### Input

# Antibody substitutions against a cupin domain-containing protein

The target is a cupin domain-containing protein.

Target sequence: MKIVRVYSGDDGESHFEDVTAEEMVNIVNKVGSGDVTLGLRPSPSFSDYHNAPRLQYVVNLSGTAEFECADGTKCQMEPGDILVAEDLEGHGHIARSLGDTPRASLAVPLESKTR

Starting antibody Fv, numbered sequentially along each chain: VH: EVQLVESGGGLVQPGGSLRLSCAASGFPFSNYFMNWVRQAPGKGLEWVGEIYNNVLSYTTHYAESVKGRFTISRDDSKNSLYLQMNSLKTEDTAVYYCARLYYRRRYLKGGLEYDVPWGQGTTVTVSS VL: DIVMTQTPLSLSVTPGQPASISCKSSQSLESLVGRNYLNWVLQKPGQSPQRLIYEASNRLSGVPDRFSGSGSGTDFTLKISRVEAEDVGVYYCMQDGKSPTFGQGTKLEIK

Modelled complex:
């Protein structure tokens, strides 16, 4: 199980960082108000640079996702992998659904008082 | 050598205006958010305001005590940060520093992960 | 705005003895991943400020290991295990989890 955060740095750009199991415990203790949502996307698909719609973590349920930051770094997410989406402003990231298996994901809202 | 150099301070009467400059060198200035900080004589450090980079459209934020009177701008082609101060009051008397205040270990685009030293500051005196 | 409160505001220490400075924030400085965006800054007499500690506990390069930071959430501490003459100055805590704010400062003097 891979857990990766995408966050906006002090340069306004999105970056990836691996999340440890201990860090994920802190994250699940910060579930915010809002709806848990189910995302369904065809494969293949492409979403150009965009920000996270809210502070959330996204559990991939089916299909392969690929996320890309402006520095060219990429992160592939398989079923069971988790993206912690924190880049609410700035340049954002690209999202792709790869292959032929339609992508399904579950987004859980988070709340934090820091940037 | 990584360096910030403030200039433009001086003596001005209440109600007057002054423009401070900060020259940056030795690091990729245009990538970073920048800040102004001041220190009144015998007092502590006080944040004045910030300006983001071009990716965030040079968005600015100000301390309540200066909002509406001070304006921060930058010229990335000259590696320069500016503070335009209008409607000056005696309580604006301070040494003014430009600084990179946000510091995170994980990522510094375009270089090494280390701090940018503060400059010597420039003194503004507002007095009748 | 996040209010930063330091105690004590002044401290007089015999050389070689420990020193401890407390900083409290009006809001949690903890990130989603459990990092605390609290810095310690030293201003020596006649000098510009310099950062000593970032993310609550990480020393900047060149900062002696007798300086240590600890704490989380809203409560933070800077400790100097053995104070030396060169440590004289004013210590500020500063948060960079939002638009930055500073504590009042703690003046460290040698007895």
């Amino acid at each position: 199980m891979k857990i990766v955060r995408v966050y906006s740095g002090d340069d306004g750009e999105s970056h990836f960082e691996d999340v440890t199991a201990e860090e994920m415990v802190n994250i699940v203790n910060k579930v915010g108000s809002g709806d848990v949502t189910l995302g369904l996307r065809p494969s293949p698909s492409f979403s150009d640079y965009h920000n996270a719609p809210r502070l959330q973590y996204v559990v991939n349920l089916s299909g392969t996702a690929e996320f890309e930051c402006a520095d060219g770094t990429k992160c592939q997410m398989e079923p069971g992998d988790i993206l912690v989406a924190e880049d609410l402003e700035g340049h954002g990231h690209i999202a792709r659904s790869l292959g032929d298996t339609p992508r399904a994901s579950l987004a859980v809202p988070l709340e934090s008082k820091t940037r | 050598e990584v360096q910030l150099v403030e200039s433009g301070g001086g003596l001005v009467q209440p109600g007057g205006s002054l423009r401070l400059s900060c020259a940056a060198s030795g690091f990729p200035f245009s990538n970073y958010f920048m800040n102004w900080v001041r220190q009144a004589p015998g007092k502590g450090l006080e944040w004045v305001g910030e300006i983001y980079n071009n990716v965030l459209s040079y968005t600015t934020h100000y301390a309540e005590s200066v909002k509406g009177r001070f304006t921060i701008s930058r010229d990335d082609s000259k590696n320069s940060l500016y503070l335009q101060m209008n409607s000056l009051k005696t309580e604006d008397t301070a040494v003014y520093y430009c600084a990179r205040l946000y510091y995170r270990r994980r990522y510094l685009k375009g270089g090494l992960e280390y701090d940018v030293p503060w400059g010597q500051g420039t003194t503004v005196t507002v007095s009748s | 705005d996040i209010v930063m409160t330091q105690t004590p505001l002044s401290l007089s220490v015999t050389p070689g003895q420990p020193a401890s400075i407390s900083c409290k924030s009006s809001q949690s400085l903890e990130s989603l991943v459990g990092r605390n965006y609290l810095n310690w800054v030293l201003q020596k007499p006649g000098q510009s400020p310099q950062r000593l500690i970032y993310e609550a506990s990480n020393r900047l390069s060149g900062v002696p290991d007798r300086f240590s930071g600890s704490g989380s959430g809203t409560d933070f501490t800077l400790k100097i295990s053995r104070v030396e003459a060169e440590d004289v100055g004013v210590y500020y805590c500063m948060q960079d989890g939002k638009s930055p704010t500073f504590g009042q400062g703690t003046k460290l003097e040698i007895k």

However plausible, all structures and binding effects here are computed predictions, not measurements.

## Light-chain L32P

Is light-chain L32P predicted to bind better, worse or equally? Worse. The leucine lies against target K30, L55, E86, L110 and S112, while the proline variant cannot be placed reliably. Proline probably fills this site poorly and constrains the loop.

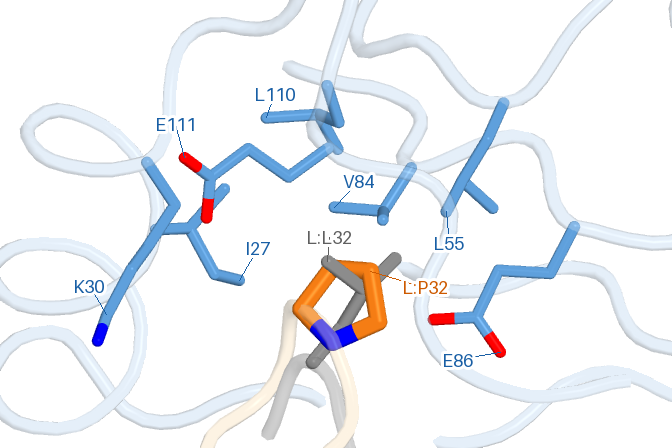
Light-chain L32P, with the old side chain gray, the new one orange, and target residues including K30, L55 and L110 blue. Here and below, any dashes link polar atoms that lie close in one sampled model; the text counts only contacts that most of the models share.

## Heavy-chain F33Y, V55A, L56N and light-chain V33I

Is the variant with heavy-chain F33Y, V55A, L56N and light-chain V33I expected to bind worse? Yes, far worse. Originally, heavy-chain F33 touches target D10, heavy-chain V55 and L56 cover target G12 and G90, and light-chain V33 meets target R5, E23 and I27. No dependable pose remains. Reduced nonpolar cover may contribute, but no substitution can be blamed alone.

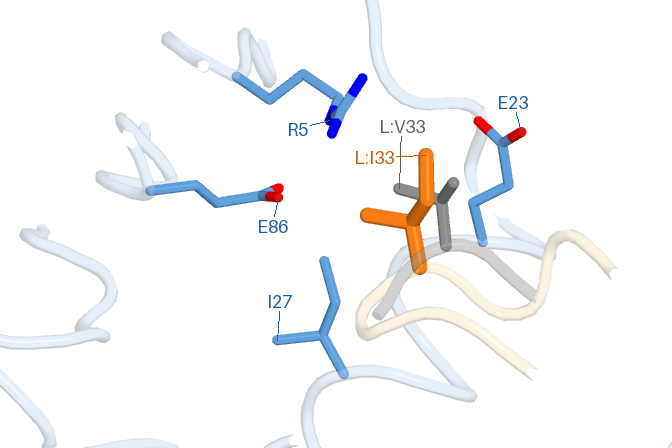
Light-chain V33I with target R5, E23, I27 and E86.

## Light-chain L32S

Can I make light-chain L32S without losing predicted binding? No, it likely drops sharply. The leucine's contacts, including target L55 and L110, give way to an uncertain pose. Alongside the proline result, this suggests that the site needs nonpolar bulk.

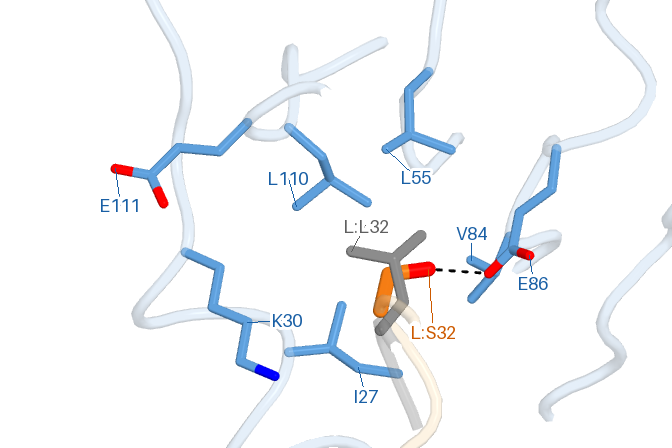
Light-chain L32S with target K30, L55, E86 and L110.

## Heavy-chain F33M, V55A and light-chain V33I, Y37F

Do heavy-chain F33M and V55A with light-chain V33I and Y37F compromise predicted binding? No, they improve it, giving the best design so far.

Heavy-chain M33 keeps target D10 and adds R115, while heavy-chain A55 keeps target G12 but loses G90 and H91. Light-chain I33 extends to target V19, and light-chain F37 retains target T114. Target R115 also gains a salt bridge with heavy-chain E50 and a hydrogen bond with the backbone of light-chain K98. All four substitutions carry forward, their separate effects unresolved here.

### About this task
Return the lines of the data above in full and exactly, with no pictures.

### Answer to this task
# Antibody substitutions against a cupin domain-containing protein

The target is a cupin domain-containing protein.

Target sequence: MKIVRVYSGDDGESHFEDVTAEEMVNIVNKVGSGDVTLGLRPSPSFSDYHNAPRLQYVVNLSGTAEFECADGTKCQMEPGDILVAEDLEGHGHIARSLGDTPRASLAVPLESKTR

Starting antibody Fv, numbered sequentially along each chain: VH: EVQLVESGGGLVQPGGSLRLSCAASGFPFSNYFMNWVRQAPGKGLEWVGEIYNNVLSYTTHYAESVKGRFTISRDDSKNSLYLQMNSLKTEDTAVYYCARLYYRRRYLKGGLEYDVPWGQGTTVTVSS VL: DIVMTQTPLSLSVTPGQPASISCKSSQSLESLVGRNYLNWVLQKPGQSPQRLIYEASNRLSGVPDRFSGSGSGTDFTLKISRVEAEDVGVYYCMQDGKSPTFGQGTKLEIK

Modelled complex:
């Protein structure tokens, strides 16, 4: 199980960082108000640079996702992998659904008082 | 050598205006958010305001005590940060520093992960 | 705005003895991943400020290991295990989890 955060740095750009199991415990203790949502996307698909719609973590349920930051770094997410989406402003990231298996994901809202 | 150099301070009467400059060198200035900080004589450090980079459209934020009177701008082609101060009051008397205040270990685009030293500051005196 | 409160505001220490400075924030400085965006800054007499500690506990390069930071959430501490003459100055805590704010400062003097 891979857990990766995408966050906006002090340069306004999105970056990836691996999340440890201990860090994920802190994250699940910060579930915010809002709806848990189910995302369904065809494969293949492409979403150009965009920000996270809210502070959330996204559990991939089916299909392969690929996320890309402006520095060219990429992160592939398989079923069971988790993206912690924190880049609410700035340049954002690209999202792709790869292959032929339609992508399904579950987004859980988070709340934090820091940037 | 990584360096910030403030200039433009001086003596001005209440109600007057002054423009401070900060020259940056030795690091990729245009990538970073920048800040102004001041220190009144015998007092502590006080944040004045910030300006983001071009990716965030040079968005600015100000301390309540200066909002509406001070304006921060930058010229990335000259590696320069500016503070335009209008409607000056005696309580604006301070040494003014430009600084990179946000510091995170994980990522510094375009270089090494280390701090940018503060400059010597420039003194503004507002007095009748 | 996040209010930063330091105690004590002044401290007089015999050389070689420990020193401890407390900083409290009006809001949690903890990130989603459990990092605390609290810095310690030293201003020596006649000098510009310099950062000593970032993310609550990480020393900047060149900062002696007798300086240590600890704490989380809203409560933070800077400790100097053995104070030396060169440590004289004013210590500020500063948060960079939002638009930055500073504590009042703690003046460290040698007895």
């Amino acid at each position: 199980m891979k857990i990766v955060r995408v966050y906006s740095g002090d340069d306004g750009e999105s970056h990836f960082e691996d999340v440890t199991a201990e860090e994920m415990v802190n994250i699940v203790n910060k579930v915010g108000s809002g709806d848990v949502t189910l995302g369904l996307r065809p494969s293949p698909s492409f979403s150009d640079y965009h920000n996270a719609p809210r502070l959330q973590y996204v559990v991939n349920l089916s299909g392969t996702a690929e996320f890309e930051c402006a520095d060219g770094t990429k992160c592939q997410m398989e079923p069971g992998d988790i993206l912690v989406a924190e880049d609410l402003e700035g340049h954002g990231h690209i999202a792709r659904s790869l292959g032929d298996t339609p992508r399904a994901s579950l987004a859980v809202p988070l709340e934090s008082k820091t940037r | 050598e990584v360096q910030l150099v403030e200039s433009g301070g001086g003596l001005v009467q209440p109600g007057g205006s002054l423009r401070l400059s900060c020259a940056a060198s030795g690091f990729p200035f245009s990538n970073y958010f920048m800040n102004w900080v001041r220190q009144a004589p015998g007092k502590g450090l006080e944040w004045v305001g910030e300006i983001y980079n071009n990716v965030l459209s040079y968005t600015t934020h100000y301390a309540e005590s200066v909002k509406g009177r001070f304006t921060i701008s930058r010229d990335d082609s000259k590696n320069s940060l500016y503070l335009q101060m209008n409607s000056l009051k005696t309580e604006d008397t301070a040494v003014y520093y430009c600084a990179r205040l946000y510091y995170r270990r994980r990522y510094l685009k375009g270089g090494l992960e280390y701090d940018v030293p503060w400059g010597q500051g420039t003194t503004v005196t507002v007095s009748s | 705005d996040i209010v930063m409160t330091q105690t004590p505001l002044s401290l007089s220490v015999t050389p070689g003895q420990p020193a401890s400075i407390s900083c409290k924030s009006s809001q949690s400085l903890e990130s989603l991943v459990g990092r605390n965006y609290l810095n310690w800054v030293l201003q020596k007499p006649g000098q510009s400020p310099q950062r000593l500690i970032y993310e609550a506990s990480n020393r900047l390069s060149g900062v002696p290991d007798r300086f240590s930071g600890s704490g989380s959430g809203t409560d933070f501490t800077l400790k100097i295990s053995r104070v030396e003459a060169e440590d004289v100055g004013v210590y500020y805590c500063m948060q960079d989890g939002k638009s930055p704010t500073f504590g009042q400062g703690t003046k460290l003097e040698i007895k």

However plausible, all structures and binding effects here are computed predictions, not measurements.

## Light-chain L32P

Is light-chain L32P predicted to bind better, worse or equally? Worse. The leucine lies against target K30, L55, E86, L110 and S112, while the proline variant cannot be placed reliably. Proline probably fills this site poorly and constrains the loop.

Light-chain L32P, with the old side chain gray, the new one orange, and target residues including K30, L55 and L110 blue. Here and below, any dashes link polar atoms that lie close in one sampled model; the text counts only contacts that most of the models share.

## Heavy-chain F33Y, V55A, L56N and light-chain V33I

Is the variant with heavy-chain F33Y, V55A, L56N and light-chain V33I expected to bind worse? Yes, far worse. Originally, heavy-chain F33 touches target D10, heavy-chain V55 and L56 cover target G12 and G90, and light-chain V33 meets target R5, E23 and I27. No dependable pose remains. Reduced nonpolar cover may contribute, but no substitution can be blamed alone.

Light-chain V33I with target R5, E23, I27 and E86.

## Light-chain L32S

Can I make light-chain L32S without losing predicted binding? No, it likely drops sharply. The leucine's contacts, including target L55 and L110, give way to an uncertain pose. Alongside the proline result, this suggests that the site needs nonpolar bulk.

Light-chain L32S with target K30, L55, E86 and L110.

## Heavy-chain F33M, V55A and light-chain V33I, Y37F

Do heavy-chain F33M and V55A with light-chain V33I and Y37F compromise predicted binding? No, they improve it, giving the best design so far.

Heavy-chain M33 keeps target D10 and adds R115, while heavy-chain A55 keeps target G12 but loses G90 and H91. Light-chain I33 extends to target V19, and light-chain F37 retains target T114. Target R115 also gains a salt bridge with heavy-chain E50 and a hydrogen bond with the backbone of light-chain K98. All four substitutions carry forward, their separate effects unresolved here.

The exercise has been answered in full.